■ Data supplied
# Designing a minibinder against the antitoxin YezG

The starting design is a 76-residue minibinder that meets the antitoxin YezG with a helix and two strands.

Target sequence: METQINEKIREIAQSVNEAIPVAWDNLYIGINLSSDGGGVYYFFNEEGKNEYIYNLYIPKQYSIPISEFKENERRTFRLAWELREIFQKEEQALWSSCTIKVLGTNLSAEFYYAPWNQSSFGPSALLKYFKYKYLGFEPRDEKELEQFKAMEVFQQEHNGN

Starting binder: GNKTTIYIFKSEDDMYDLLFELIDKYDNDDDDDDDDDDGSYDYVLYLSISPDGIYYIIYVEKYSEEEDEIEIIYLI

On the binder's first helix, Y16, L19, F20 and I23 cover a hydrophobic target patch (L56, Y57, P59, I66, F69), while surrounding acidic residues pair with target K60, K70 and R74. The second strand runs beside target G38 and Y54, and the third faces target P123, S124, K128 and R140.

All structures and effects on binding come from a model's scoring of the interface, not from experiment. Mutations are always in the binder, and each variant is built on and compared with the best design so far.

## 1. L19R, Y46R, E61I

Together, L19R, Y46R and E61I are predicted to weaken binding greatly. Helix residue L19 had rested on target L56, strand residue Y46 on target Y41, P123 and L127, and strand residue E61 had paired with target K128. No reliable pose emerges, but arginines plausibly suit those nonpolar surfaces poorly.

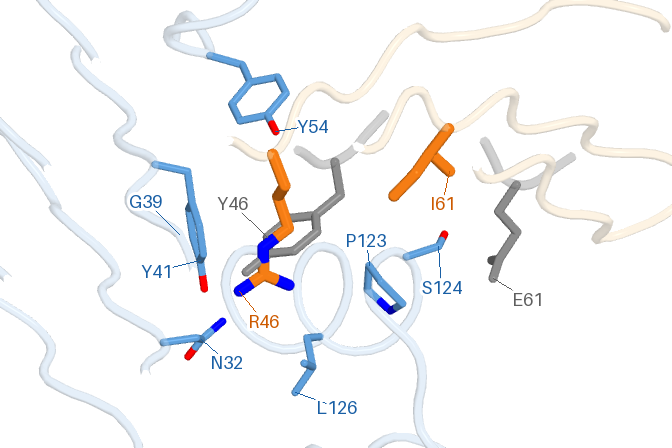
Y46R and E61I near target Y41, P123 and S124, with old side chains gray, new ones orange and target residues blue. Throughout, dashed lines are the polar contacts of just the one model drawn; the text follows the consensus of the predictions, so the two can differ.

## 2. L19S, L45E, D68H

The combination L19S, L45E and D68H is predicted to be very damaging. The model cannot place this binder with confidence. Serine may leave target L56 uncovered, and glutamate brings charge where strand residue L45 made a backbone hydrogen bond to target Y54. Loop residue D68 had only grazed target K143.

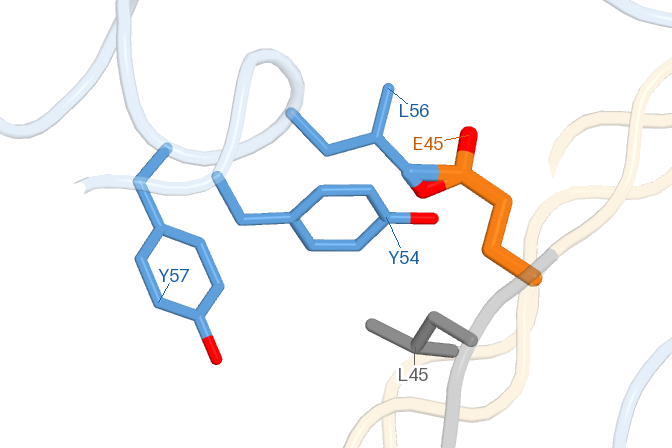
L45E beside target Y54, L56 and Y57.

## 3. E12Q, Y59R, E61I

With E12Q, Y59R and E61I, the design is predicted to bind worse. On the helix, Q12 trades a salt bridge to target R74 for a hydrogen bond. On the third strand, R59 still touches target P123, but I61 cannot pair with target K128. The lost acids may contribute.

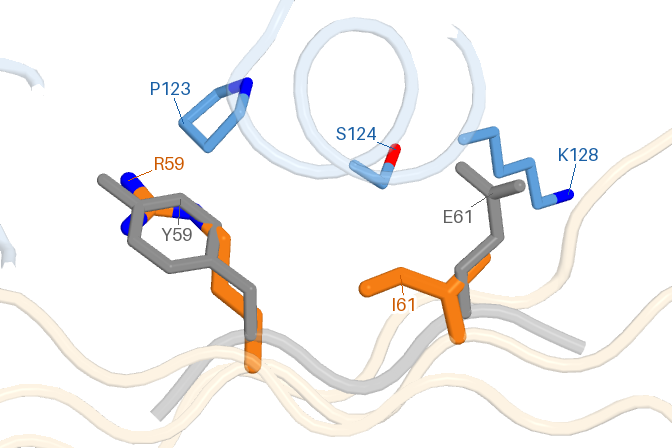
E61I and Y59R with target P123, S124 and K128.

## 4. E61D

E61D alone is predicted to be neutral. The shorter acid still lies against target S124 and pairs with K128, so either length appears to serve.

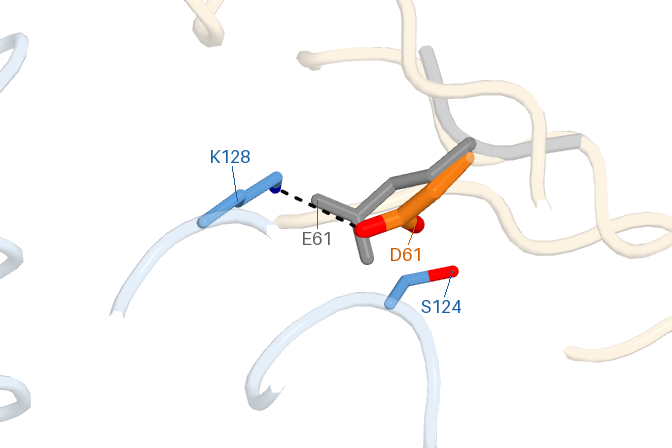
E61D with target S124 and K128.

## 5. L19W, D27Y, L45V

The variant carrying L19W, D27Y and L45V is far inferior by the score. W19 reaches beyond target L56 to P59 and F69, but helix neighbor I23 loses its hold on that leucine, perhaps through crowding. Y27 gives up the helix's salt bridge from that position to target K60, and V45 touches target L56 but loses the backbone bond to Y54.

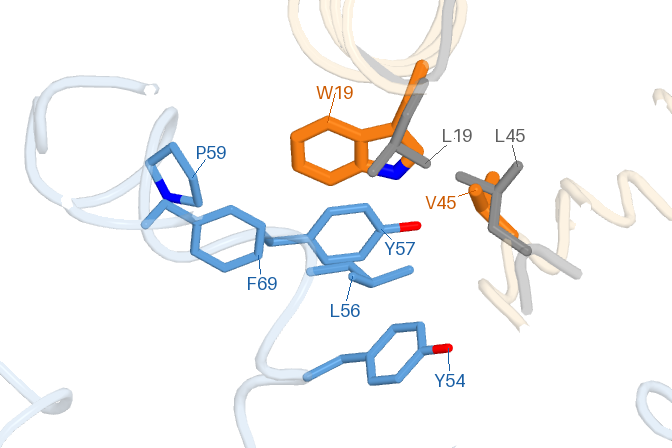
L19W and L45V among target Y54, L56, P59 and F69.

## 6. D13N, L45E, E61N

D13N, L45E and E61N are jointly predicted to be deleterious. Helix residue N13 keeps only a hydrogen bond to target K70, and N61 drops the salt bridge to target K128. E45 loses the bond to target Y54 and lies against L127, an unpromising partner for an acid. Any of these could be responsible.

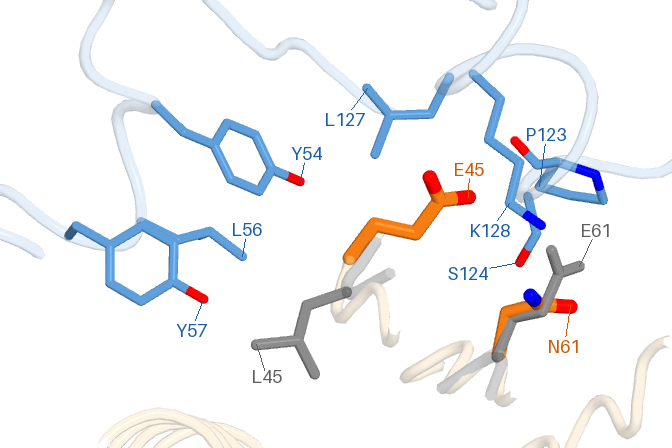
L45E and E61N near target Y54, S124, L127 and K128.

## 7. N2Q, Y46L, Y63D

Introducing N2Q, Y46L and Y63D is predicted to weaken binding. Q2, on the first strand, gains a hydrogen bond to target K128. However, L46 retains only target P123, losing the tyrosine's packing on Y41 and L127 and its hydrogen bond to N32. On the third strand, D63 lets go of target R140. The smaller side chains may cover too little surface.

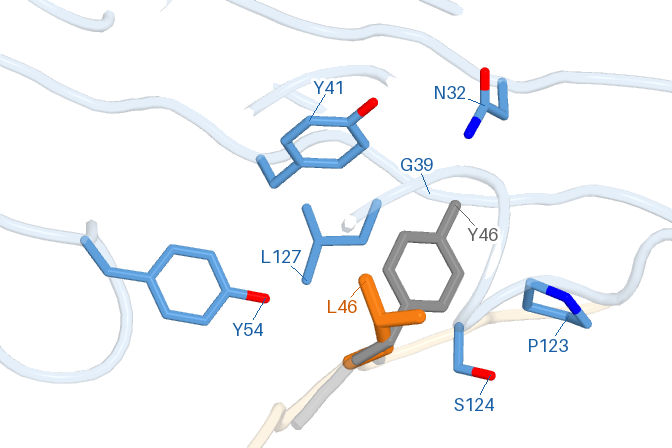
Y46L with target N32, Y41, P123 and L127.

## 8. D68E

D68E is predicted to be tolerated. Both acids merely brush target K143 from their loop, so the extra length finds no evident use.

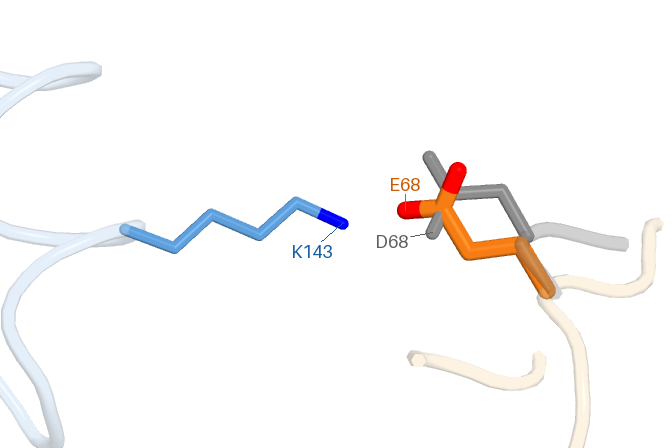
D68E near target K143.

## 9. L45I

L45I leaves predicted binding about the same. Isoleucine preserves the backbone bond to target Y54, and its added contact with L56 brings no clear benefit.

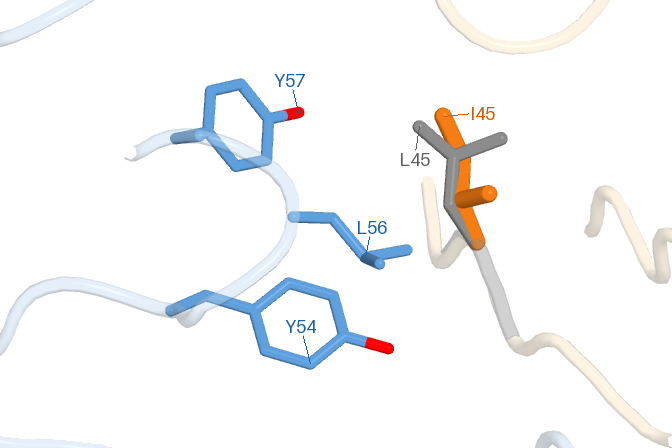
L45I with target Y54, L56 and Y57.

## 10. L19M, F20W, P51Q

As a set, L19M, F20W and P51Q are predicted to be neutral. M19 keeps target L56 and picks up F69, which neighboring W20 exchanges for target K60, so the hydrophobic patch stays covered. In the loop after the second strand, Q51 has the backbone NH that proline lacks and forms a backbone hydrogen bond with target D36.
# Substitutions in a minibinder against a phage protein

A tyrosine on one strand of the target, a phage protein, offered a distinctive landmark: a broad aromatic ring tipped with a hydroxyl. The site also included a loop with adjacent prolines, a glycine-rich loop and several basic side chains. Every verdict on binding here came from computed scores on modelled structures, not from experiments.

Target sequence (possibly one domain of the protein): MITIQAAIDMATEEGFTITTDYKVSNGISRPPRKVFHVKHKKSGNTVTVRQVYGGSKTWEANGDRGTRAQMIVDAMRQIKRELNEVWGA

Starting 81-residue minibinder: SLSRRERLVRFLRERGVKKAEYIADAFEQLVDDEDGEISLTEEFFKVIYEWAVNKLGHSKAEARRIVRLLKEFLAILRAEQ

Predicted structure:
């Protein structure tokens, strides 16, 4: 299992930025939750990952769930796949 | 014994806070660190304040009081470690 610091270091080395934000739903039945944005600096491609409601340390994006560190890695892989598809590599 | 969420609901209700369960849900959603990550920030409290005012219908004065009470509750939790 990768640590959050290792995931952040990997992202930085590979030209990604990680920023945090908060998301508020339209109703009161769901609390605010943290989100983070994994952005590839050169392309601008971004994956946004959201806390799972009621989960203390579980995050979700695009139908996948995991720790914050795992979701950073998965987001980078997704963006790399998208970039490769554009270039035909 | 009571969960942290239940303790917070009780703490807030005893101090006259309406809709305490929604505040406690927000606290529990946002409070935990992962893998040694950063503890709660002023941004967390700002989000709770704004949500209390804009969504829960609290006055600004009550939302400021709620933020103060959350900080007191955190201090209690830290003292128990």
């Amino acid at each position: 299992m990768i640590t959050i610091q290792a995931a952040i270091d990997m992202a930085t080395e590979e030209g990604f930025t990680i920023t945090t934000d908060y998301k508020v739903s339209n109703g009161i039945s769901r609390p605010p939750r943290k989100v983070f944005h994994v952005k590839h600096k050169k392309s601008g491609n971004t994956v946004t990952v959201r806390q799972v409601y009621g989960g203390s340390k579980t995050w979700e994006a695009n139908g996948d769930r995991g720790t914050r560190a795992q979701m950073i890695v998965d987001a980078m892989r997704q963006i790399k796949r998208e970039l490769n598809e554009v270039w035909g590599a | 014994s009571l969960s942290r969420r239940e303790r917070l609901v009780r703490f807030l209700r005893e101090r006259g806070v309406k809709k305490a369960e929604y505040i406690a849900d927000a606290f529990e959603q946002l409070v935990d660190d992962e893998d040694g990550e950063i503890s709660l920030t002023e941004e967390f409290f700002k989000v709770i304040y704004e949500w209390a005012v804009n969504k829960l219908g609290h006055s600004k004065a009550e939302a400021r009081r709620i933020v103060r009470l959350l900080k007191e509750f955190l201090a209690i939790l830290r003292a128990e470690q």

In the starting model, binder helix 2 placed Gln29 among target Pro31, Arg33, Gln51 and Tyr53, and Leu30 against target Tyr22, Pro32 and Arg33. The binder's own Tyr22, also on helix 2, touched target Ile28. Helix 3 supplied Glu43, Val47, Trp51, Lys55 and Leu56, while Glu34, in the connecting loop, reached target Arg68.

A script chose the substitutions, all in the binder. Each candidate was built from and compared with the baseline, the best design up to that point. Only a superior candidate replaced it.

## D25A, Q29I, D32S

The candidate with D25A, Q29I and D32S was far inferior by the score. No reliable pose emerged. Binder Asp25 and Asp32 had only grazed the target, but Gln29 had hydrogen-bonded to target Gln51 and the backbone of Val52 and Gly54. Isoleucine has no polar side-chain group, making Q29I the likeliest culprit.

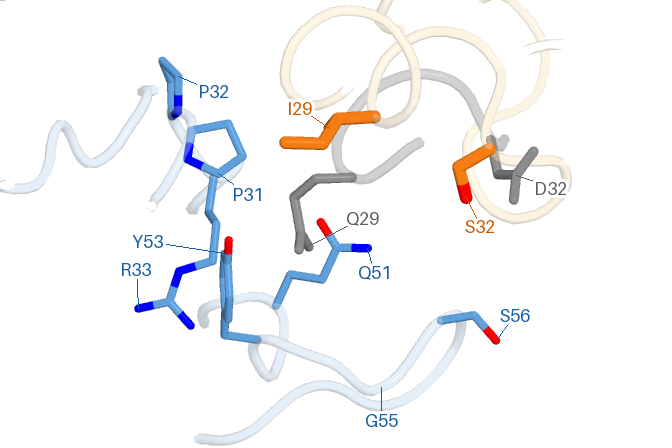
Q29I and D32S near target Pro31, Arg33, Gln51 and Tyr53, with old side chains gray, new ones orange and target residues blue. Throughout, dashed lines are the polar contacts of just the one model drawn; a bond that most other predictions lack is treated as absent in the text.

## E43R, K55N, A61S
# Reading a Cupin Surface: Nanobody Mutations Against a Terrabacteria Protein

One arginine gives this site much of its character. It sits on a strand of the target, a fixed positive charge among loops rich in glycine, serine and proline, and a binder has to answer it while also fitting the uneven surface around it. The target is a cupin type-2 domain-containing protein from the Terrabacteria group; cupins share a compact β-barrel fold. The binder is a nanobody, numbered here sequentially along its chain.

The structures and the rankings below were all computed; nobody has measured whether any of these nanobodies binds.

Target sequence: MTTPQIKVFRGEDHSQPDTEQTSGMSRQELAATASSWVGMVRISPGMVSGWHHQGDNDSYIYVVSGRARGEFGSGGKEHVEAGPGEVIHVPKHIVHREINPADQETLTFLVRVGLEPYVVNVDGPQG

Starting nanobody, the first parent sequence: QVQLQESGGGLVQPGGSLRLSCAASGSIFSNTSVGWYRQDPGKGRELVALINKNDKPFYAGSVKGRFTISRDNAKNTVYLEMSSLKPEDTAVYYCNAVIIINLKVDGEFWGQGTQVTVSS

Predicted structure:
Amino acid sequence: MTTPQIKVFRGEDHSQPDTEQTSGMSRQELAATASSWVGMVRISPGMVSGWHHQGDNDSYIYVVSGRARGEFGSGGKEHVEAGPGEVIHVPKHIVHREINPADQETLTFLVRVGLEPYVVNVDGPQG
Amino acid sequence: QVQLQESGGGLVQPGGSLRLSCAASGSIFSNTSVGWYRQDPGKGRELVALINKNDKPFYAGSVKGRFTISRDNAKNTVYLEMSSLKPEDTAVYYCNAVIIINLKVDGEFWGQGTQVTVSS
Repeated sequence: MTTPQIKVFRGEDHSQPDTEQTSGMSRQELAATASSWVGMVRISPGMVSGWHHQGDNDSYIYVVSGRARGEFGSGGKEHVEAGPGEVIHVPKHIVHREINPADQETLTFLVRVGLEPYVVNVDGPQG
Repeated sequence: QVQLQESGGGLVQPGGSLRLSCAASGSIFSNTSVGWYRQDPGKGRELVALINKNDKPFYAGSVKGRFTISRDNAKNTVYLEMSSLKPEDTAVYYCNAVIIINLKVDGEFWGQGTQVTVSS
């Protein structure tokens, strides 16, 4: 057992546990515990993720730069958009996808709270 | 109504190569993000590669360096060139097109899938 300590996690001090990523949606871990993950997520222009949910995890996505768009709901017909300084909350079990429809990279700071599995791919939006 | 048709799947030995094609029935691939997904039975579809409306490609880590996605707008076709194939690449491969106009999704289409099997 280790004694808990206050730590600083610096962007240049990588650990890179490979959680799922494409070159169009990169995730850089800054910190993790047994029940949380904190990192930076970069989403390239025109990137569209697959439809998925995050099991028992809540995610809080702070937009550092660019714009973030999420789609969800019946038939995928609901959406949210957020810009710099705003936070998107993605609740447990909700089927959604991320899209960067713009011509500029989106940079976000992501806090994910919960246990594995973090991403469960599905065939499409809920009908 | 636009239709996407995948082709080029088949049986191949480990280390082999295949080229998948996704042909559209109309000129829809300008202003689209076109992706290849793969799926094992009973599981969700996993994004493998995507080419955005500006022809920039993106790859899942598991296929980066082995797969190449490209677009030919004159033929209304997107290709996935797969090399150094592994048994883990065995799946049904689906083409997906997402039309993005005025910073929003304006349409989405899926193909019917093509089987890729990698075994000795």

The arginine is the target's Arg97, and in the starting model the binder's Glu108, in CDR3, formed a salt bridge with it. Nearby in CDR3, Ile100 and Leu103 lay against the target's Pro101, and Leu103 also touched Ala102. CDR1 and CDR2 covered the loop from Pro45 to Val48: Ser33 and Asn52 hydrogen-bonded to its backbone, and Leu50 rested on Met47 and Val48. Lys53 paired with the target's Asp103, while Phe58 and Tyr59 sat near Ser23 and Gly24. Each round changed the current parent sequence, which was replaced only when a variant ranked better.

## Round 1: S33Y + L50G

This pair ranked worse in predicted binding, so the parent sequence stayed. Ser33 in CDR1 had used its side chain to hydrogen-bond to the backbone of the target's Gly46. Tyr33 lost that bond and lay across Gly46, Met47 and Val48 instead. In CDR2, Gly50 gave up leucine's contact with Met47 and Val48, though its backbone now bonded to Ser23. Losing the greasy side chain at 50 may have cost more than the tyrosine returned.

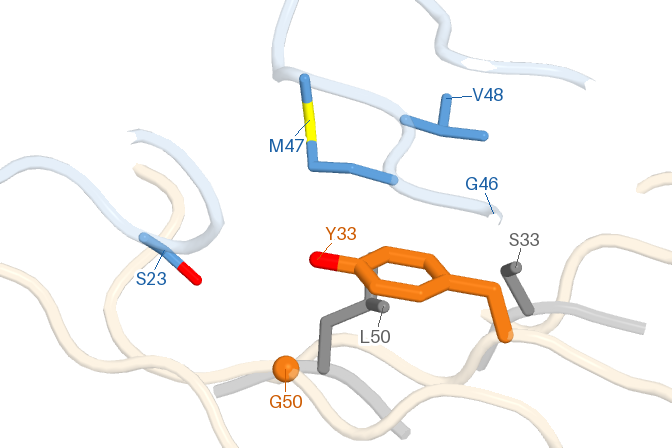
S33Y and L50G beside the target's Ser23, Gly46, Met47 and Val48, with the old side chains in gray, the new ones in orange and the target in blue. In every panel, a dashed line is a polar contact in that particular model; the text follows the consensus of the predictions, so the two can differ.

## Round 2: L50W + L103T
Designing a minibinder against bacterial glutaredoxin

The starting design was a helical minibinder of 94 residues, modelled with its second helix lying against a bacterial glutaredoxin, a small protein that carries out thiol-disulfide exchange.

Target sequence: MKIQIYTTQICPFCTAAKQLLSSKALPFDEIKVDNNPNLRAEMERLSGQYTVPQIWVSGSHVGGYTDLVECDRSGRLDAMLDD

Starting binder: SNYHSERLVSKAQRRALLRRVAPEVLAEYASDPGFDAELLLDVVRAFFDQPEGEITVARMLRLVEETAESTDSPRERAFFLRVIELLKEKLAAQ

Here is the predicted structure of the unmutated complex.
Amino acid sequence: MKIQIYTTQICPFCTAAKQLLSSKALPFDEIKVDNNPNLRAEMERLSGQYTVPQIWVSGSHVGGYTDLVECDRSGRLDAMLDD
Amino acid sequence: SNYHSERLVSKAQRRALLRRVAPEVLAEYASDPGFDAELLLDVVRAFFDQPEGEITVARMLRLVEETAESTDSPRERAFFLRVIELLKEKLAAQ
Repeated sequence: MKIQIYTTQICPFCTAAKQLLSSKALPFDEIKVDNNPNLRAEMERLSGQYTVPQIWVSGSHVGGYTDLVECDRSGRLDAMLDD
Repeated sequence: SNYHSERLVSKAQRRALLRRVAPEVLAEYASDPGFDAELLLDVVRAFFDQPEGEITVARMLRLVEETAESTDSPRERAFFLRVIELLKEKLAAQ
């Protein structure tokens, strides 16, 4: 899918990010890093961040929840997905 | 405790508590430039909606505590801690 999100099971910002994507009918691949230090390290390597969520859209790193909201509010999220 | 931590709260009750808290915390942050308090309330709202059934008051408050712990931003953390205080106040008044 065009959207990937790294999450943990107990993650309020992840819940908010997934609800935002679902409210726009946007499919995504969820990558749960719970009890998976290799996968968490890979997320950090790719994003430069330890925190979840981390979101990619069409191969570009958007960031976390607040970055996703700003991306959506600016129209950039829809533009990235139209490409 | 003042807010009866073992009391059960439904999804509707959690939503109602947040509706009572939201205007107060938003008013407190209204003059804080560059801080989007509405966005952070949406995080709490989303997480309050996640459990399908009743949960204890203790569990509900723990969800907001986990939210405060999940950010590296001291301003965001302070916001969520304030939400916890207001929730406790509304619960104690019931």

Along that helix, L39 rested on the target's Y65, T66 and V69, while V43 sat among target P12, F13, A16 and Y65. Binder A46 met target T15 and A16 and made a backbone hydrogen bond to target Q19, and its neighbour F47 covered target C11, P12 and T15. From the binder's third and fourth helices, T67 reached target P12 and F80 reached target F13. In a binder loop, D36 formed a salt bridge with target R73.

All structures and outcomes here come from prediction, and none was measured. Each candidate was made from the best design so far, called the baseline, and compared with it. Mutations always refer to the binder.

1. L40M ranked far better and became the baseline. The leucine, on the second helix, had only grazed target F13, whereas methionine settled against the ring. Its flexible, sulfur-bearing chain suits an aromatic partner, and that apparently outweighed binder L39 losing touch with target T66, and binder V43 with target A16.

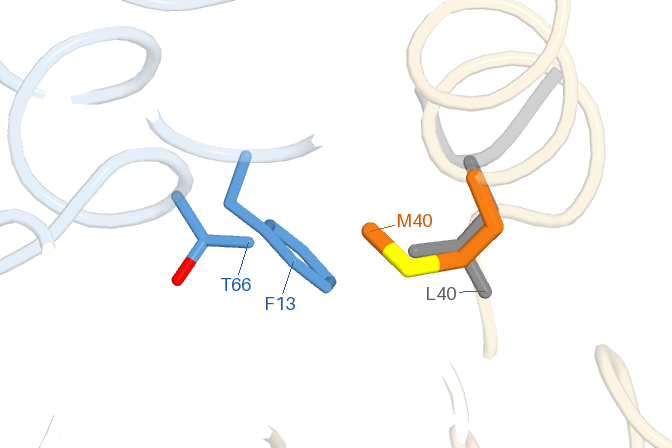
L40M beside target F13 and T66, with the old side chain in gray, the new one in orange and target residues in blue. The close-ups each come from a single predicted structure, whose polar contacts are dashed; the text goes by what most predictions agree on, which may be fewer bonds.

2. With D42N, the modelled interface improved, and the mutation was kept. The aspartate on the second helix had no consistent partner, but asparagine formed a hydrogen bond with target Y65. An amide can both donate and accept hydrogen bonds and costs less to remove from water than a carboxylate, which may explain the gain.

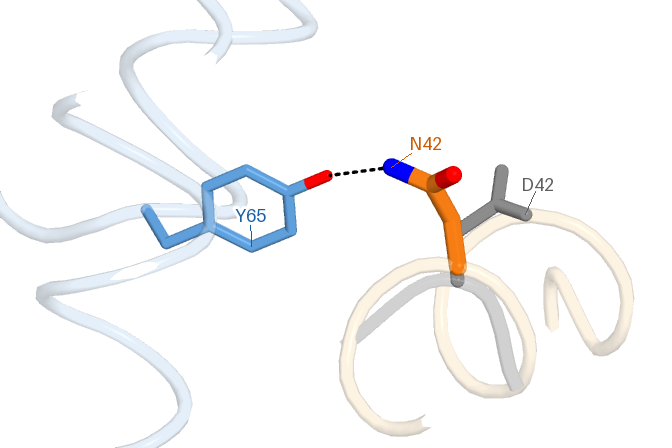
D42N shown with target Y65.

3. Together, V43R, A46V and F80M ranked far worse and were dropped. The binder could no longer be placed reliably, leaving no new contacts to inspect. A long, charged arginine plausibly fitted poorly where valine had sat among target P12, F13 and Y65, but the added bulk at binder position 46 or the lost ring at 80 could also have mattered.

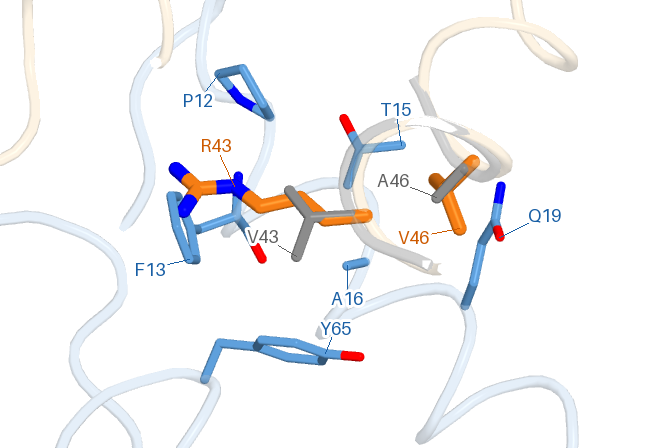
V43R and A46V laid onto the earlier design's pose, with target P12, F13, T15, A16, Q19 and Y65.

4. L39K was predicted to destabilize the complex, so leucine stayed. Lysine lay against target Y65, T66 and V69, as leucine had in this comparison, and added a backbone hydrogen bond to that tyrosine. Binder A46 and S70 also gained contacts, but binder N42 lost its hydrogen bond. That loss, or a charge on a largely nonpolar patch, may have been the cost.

■ Instructions for the task
Leaving out all pictures, set down exactly the lines of the material above, from the line with "L45E and E61N near" to the line with "## 10. L19M, F20W, P51Q" inclusive, and no others.

■ Task solution
L45E and E61N near target Y54, S124, L127 and K128.

## 7. N2Q, Y46L, Y63D

Introducing N2Q, Y46L and Y63D is predicted to weaken binding. Q2, on the first strand, gains a hydrogen bond to target K128. However, L46 retains only target P123, losing the tyrosine's packing on Y41 and L127 and its hydrogen bond to N32. On the third strand, D63 lets go of target R140. The smaller side chains may cover too little surface.

Y46L with target N32, Y41, P123 and L127.

## 8. D68E

D68E is predicted to be tolerated. Both acids merely brush target K143 from their loop, so the extra length finds no evident use.

D68E near target K143.

## 9. L45I

L45I leaves predicted binding about the same. Isoleucine preserves the backbone bond to target Y54, and its added contact with L56 brings no clear benefit.

L45I with target Y54, L56 and Y57.

## 10. L19M, F20W, P51Q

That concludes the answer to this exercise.